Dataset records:
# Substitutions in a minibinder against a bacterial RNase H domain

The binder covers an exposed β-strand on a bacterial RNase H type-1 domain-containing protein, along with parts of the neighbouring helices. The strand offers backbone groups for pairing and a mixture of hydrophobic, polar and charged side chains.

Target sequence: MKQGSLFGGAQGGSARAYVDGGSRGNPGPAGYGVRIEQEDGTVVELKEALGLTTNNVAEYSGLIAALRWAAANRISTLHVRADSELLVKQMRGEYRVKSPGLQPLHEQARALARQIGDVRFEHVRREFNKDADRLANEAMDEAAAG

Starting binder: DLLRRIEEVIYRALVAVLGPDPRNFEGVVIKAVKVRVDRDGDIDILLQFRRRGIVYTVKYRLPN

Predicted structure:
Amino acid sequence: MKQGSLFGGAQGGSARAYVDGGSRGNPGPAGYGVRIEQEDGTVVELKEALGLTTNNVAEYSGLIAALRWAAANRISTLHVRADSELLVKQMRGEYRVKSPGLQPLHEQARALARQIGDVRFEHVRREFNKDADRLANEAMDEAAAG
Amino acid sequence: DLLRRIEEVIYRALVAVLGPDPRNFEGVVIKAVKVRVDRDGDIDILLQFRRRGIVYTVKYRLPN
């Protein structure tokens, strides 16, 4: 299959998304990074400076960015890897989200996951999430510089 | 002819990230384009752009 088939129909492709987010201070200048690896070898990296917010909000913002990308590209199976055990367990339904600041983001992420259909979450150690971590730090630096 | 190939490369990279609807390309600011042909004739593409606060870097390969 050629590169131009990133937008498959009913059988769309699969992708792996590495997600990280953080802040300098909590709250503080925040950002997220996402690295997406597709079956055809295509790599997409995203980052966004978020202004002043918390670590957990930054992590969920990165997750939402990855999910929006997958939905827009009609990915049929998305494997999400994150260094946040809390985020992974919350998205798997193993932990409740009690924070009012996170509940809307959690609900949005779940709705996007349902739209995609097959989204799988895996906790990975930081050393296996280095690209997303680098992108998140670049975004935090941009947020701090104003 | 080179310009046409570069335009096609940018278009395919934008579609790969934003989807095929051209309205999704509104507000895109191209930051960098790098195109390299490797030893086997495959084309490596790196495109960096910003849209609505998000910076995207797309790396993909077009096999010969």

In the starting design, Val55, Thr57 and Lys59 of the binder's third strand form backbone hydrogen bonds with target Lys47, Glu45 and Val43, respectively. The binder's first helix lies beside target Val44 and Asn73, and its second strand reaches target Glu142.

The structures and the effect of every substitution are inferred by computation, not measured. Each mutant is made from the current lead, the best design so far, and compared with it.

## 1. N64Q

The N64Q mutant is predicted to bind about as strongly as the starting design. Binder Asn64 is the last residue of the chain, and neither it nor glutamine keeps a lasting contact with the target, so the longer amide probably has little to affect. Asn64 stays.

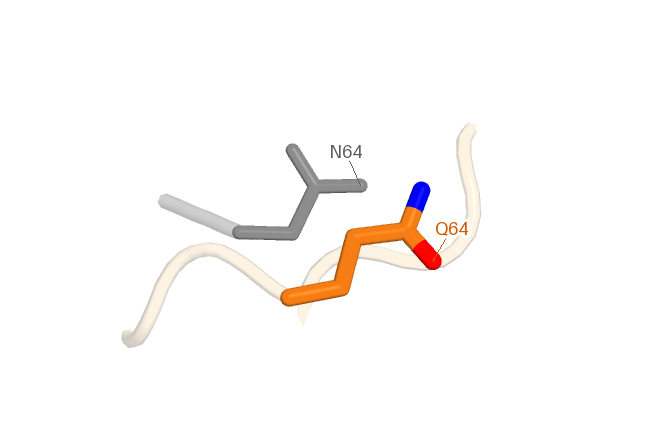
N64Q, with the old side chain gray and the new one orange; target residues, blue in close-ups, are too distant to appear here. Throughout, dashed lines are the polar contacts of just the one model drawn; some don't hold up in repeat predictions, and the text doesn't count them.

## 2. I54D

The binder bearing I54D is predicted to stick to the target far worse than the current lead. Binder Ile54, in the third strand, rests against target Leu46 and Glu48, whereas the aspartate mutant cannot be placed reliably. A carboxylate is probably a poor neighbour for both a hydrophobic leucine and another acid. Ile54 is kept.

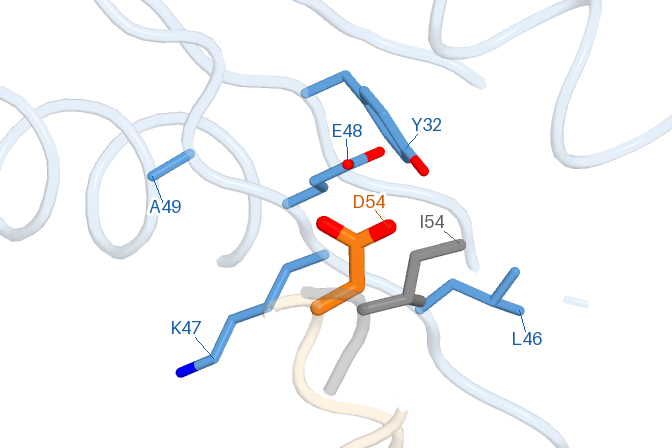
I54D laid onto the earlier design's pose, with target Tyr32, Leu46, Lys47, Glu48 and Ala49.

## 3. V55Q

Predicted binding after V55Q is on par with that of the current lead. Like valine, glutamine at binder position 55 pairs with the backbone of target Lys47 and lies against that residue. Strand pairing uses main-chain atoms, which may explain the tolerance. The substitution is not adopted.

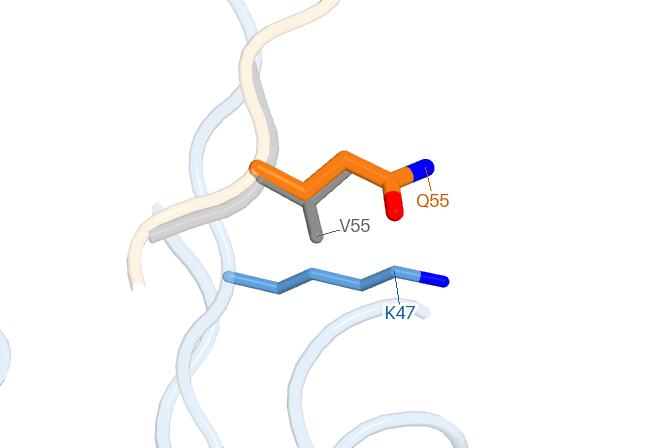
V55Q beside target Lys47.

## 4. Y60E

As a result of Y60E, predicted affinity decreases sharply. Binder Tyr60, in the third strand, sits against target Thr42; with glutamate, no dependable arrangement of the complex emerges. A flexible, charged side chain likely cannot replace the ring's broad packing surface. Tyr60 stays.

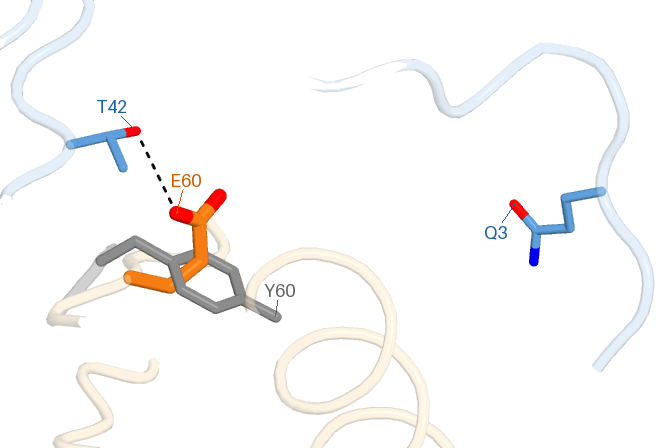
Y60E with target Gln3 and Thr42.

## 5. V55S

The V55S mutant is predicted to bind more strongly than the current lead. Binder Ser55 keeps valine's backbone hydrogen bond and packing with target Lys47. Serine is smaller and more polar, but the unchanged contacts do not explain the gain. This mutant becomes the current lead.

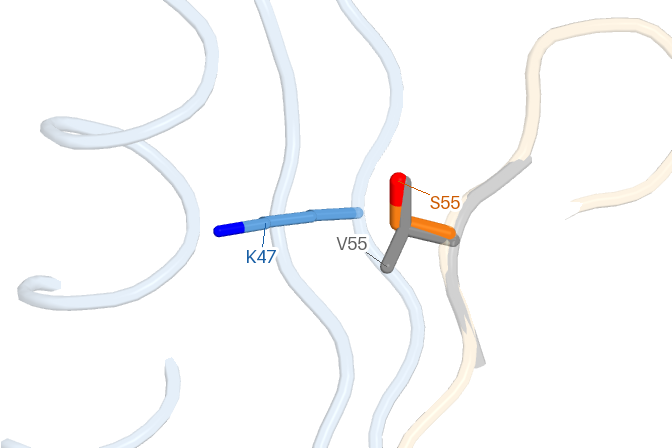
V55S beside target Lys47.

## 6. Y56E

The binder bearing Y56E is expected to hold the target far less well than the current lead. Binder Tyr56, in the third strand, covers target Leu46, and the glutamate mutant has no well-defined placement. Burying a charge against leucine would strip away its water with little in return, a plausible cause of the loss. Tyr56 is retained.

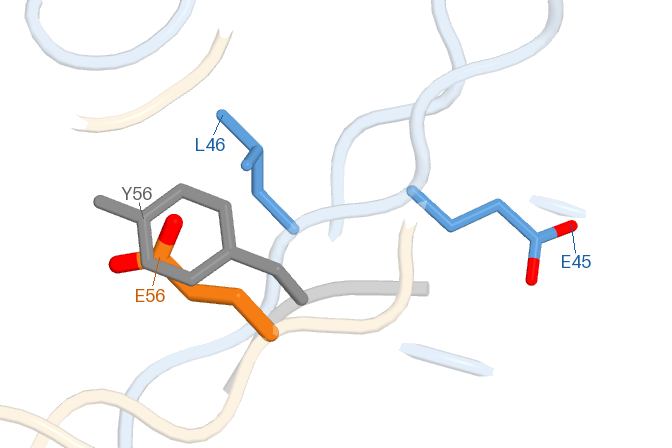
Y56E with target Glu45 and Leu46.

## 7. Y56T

■ PROBLEM TO WORK ON ■
Retype all records exactly as shown above, images excluded.

■ ANSWER FOR THIS EXERCISE ■
# Substitutions in a minibinder against a bacterial RNase H domain

The binder covers an exposed β-strand on a bacterial RNase H type-1 domain-containing protein, along with parts of the neighbouring helices. The strand offers backbone groups for pairing and a mixture of hydrophobic, polar and charged side chains.

Target sequence: MKQGSLFGGAQGGSARAYVDGGSRGNPGPAGYGVRIEQEDGTVVELKEALGLTTNNVAEYSGLIAALRWAAANRISTLHVRADSELLVKQMRGEYRVKSPGLQPLHEQARALARQIGDVRFEHVRREFNKDADRLANEAMDEAAAG

Starting binder: DLLRRIEEVIYRALVAVLGPDPRNFEGVVIKAVKVRVDRDGDIDILLQFRRRGIVYTVKYRLPN

Predicted structure:
Amino acid sequence: MKQGSLFGGAQGGSARAYVDGGSRGNPGPAGYGVRIEQEDGTVVELKEALGLTTNNVAEYSGLIAALRWAAANRISTLHVRADSELLVKQMRGEYRVKSPGLQPLHEQARALARQIGDVRFEHVRREFNKDADRLANEAMDEAAAG
Amino acid sequence: DLLRRIEEVIYRALVAVLGPDPRNFEGVVIKAVKVRVDRDGDIDILLQFRRRGIVYTVKYRLPN
């Protein structure tokens, strides 16, 4: 299959998304990074400076960015890897989200996951999430510089 | 002819990230384009752009 088939129909492709987010201070200048690896070898990296917010909000913002990308590209199976055990367990339904600041983001992420259909979450150690971590730090630096 | 190939490369990279609807390309600011042909004739593409606060870097390969 050629590169131009990133937008498959009913059988769309699969992708792996590495997600990280953080802040300098909590709250503080925040950002997220996402690295997406597709079956055809295509790599997409995203980052966004978020202004002043918390670590957990930054992590969920990165997750939402990855999910929006997958939905827009009609990915049929998305494997999400994150260094946040809390985020992974919350998205798997193993932990409740009690924070009012996170509940809307959690609900949005779940709705996007349902739209995609097959989204799988895996906790990975930081050393296996280095690209997303680098992108998140670049975004935090941009947020701090104003 | 080179310009046409570069335009096609940018278009395919934008579609790969934003989807095929051209309205999704509104507000895109191209930051960098790098195109390299490797030893086997495959084309490596790196495109960096910003849209609505998000910076995207797309790396993909077009096999010969």

In the starting design, Val55, Thr57 and Lys59 of the binder's third strand form backbone hydrogen bonds with target Lys47, Glu45 and Val43, respectively. The binder's first helix lies beside target Val44 and Asn73, and its second strand reaches target Glu142.

The structures and the effect of every substitution are inferred by computation, not measured. Each mutant is made from the current lead, the best design so far, and compared with it.

## 1. N64Q

The N64Q mutant is predicted to bind about as strongly as the starting design. Binder Asn64 is the last residue of the chain, and neither it nor glutamine keeps a lasting contact with the target, so the longer amide probably has little to affect. Asn64 stays.

N64Q, with the old side chain gray and the new one orange; target residues, blue in close-ups, are too distant to appear here. Throughout, dashed lines are the polar contacts of just the one model drawn; some don't hold up in repeat predictions, and the text doesn't count them.

## 2. I54D

The binder bearing I54D is predicted to stick to the target far worse than the current lead. Binder Ile54, in the third strand, rests against target Leu46 and Glu48, whereas the aspartate mutant cannot be placed reliably. A carboxylate is probably a poor neighbour for both a hydrophobic leucine and another acid. Ile54 is kept.

I54D laid onto the earlier design's pose, with target Tyr32, Leu46, Lys47, Glu48 and Ala49.

## 3. V55Q

Predicted binding after V55Q is on par with that of the current lead. Like valine, glutamine at binder position 55 pairs with the backbone of target Lys47 and lies against that residue. Strand pairing uses main-chain atoms, which may explain the tolerance. The substitution is not adopted.

V55Q beside target Lys47.

## 4. Y60E

As a result of Y60E, predicted affinity decreases sharply. Binder Tyr60, in the third strand, sits against target Thr42; with glutamate, no dependable arrangement of the complex emerges. A flexible, charged side chain likely cannot replace the ring's broad packing surface. Tyr60 stays.

Y60E with target Gln3 and Thr42.

## 5. V55S

The V55S mutant is predicted to bind more strongly than the current lead. Binder Ser55 keeps valine's backbone hydrogen bond and packing with target Lys47. Serine is smaller and more polar, but the unchanged contacts do not explain the gain. This mutant becomes the current lead.

V55S beside target Lys47.

## 6. Y56E

The binder bearing Y56E is expected to hold the target far less well than the current lead. Binder Tyr56, in the third strand, covers target Leu46, and the glutamate mutant has no well-defined placement. Burying a charge against leucine would strip away its water with little in return, a plausible cause of the loss. Tyr56 is retained.

Y56E with target Glu45 and Leu46.

## 7. Y56T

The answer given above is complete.